- [What to work on]: Copy out all the entries exactly.

- [Dataset]:
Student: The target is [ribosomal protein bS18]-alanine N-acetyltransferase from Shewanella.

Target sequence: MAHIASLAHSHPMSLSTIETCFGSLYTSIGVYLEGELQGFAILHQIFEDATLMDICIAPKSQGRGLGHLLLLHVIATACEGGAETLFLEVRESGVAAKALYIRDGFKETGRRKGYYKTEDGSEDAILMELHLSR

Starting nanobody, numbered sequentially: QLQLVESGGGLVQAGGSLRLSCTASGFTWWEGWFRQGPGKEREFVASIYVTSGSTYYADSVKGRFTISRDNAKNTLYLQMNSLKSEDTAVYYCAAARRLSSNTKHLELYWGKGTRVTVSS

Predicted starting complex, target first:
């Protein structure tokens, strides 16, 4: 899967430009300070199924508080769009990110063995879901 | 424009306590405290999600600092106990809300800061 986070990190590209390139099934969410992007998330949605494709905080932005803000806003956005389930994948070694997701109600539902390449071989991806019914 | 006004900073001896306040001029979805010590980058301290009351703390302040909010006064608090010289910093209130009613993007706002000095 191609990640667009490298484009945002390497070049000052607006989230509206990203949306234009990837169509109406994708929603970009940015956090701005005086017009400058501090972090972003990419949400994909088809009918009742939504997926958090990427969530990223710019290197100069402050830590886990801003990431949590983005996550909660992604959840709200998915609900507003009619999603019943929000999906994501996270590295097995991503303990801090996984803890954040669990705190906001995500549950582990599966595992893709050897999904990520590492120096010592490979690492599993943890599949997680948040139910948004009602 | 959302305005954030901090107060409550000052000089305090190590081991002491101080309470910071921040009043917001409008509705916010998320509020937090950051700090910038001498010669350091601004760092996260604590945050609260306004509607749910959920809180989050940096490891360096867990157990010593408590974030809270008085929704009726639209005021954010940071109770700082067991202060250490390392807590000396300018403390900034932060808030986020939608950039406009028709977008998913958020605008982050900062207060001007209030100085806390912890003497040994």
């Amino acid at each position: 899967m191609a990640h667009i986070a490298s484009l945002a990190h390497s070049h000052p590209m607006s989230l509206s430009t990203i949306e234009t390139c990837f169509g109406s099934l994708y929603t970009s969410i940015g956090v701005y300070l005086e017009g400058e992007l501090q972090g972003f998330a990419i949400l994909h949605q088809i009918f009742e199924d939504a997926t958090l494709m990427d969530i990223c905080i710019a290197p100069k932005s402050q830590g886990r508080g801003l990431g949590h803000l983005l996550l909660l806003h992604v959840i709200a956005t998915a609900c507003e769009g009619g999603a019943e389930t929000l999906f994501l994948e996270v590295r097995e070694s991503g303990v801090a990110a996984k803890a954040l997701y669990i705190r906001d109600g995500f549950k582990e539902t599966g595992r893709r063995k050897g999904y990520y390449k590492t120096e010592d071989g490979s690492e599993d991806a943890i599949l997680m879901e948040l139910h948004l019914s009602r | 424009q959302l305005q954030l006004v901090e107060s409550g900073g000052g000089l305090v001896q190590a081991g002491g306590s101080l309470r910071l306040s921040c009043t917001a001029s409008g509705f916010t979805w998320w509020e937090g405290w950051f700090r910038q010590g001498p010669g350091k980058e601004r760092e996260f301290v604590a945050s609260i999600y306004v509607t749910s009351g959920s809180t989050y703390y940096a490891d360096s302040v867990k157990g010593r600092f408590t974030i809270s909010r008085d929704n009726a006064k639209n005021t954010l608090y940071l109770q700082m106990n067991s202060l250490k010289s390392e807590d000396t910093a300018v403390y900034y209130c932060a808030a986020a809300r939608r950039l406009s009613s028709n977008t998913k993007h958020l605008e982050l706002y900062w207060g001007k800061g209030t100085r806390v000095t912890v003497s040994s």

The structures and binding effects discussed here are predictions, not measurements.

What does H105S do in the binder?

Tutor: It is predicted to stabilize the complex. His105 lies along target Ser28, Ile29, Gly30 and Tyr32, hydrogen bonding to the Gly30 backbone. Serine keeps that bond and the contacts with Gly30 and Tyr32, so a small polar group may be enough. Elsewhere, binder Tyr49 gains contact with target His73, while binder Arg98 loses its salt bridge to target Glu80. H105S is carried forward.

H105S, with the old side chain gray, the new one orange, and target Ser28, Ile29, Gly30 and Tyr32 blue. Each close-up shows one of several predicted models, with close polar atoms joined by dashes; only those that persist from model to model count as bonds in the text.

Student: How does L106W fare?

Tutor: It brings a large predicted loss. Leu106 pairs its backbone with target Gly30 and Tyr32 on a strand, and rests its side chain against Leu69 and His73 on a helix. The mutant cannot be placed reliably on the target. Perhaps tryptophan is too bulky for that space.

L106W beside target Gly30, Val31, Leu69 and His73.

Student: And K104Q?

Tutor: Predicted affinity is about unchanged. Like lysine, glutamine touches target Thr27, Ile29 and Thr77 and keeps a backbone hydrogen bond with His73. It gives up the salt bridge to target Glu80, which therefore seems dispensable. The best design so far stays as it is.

- [Response area]:
Student: The target is [ribosomal protein bS18]-alanine N-acetyltransferase from Shewanella.

Target sequence: MAHIASLAHSHPMSLSTIETCFGSLYTSIGVYLEGELQGFAILHQIFEDATLMDICIAPKSQGRGLGHLLLLHVIATACEGGAETLFLEVRESGVAAKALYIRDGFKETGRRKGYYKTEDGSEDAILMELHLSR

Starting nanobody, numbered sequentially: QLQLVESGGGLVQAGGSLRLSCTASGFTWWEGWFRQGPGKEREFVASIYVTSGSTYYADSVKGRFTISRDNAKNTLYLQMNSLKSEDTAVYYCAAARRLSSNTKHLELYWGKGTRVTVSS

Predicted starting complex, target first:
């Protein structure tokens, strides 16, 4: 899967430009300070199924508080769009990110063995879901 | 424009306590405290999600600092106990809300800061 986070990190590209390139099934969410992007998330949605494709905080932005803000806003956005389930994948070694997701109600539902390449071989991806019914 | 006004900073001896306040001029979805010590980058301290009351703390302040909010006064608090010289910093209130009613993007706002000095 191609990640667009490298484009945002390497070049000052607006989230509206990203949306234009990837169509109406994708929603970009940015956090701005005086017009400058501090972090972003990419949400994909088809009918009742939504997926958090990427969530990223710019290197100069402050830590886990801003990431949590983005996550909660992604959840709200998915609900507003009619999603019943929000999906994501996270590295097995991503303990801090996984803890954040669990705190906001995500549950582990599966595992893709050897999904990520590492120096010592490979690492599993943890599949997680948040139910948004009602 | 959302305005954030901090107060409550000052000089305090190590081991002491101080309470910071921040009043917001409008509705916010998320509020937090950051700090910038001498010669350091601004760092996260604590945050609260306004509607749910959920809180989050940096490891360096867990157990010593408590974030809270008085929704009726639209005021954010940071109770700082067991202060250490390392807590000396300018403390900034932060808030986020939608950039406009028709977008998913958020605008982050900062207060001007209030100085806390912890003497040994």
């Amino acid at each position: 899967m191609a990640h667009i986070a490298s484009l945002a990190h390497s070049h000052p590209m607006s989230l509206s430009t990203i949306e234009t390139c990837f169509g109406s099934l994708y929603t970009s969410i940015g956090v701005y300070l005086e017009g400058e992007l501090q972090g972003f998330a990419i949400l994909h949605q088809i009918f009742e199924d939504a997926t958090l494709m990427d969530i990223c905080i710019a290197p100069k932005s402050q830590g886990r508080g801003l990431g949590h803000l983005l996550l909660l806003h992604v959840i709200a956005t998915a609900c507003e769009g009619g999603a019943e389930t929000l999906f994501l994948e996270v590295r097995e070694s991503g303990v801090a990110a996984k803890a954040l997701y669990i705190r906001d109600g995500f549950k582990e539902t599966g595992r893709r063995k050897g999904y990520y390449k590492t120096e010592d071989g490979s690492e599993d991806a943890i599949l997680m879901e948040l139910h948004l019914s009602r | 424009q959302l305005q954030l006004v901090e107060s409550g900073g000052g000089l305090v001896q190590a081991g002491g306590s101080l309470r910071l306040s921040c009043t917001a001029s409008g509705f916010t979805w998320w509020e937090g405290w950051f700090r910038q010590g001498p010669g350091k980058e601004r760092e996260f301290v604590a945050s609260i999600y306004v509607t749910s009351g959920s809180t989050y703390y940096a490891d360096s302040v867990k157990g010593r600092f408590t974030i809270s909010r008085d929704n009726a006064k639209n005021t954010l608090y940071l109770q700082m106990n067991s202060l250490k010289s390392e807590d000396t910093a300018v403390y900034y209130c932060a808030a986020a809300r939608r950039l406009s009613s028709n977008t998913k993007h958020l605008e982050l706002y900062w207060g001007k800061g209030t100085r806390v000095t912890v003497s040994s």

The structures and binding effects discussed here are predictions, not measurements.

What does H105S do in the binder?

Tutor: It is predicted to stabilize the complex. His105 lies along target Ser28, Ile29, Gly30 and Tyr32, hydrogen bonding to the Gly30 backbone. Serine keeps that bond and the contacts with Gly30 and Tyr32, so a small polar group may be enough. Elsewhere, binder Tyr49 gains contact with target His73, while binder Arg98 loses its salt bridge to target Glu80. H105S is carried forward.

H105S, with the old side chain gray, the new one orange, and target Ser28, Ile29, Gly30 and Tyr32 blue. Each close-up shows one of several predicted models, with close polar atoms joined by dashes; only those that persist from model to model count as bonds in the text.

Student: How does L106W fare?

Tutor: It brings a large predicted loss. Leu106 pairs its backbone with target Gly30 and Tyr32 on a strand, and rests its side chain against Leu69 and His73 on a helix. The mutant cannot be placed reliably on the target. Perhaps tryptophan is too bulky for that space.

L106W beside target Gly30, Val31, Leu69 and His73.

Student: And K104Q?

Tutor: Predicted affinity is about unchanged. Like lysine, glutamine touches target Thr27, Ile29 and Thr77 and keeps a backbone hydrogen bond with His73. It gives up the salt bridge to target Glu80, which therefore seems dispensable. The best design so far stays as it is.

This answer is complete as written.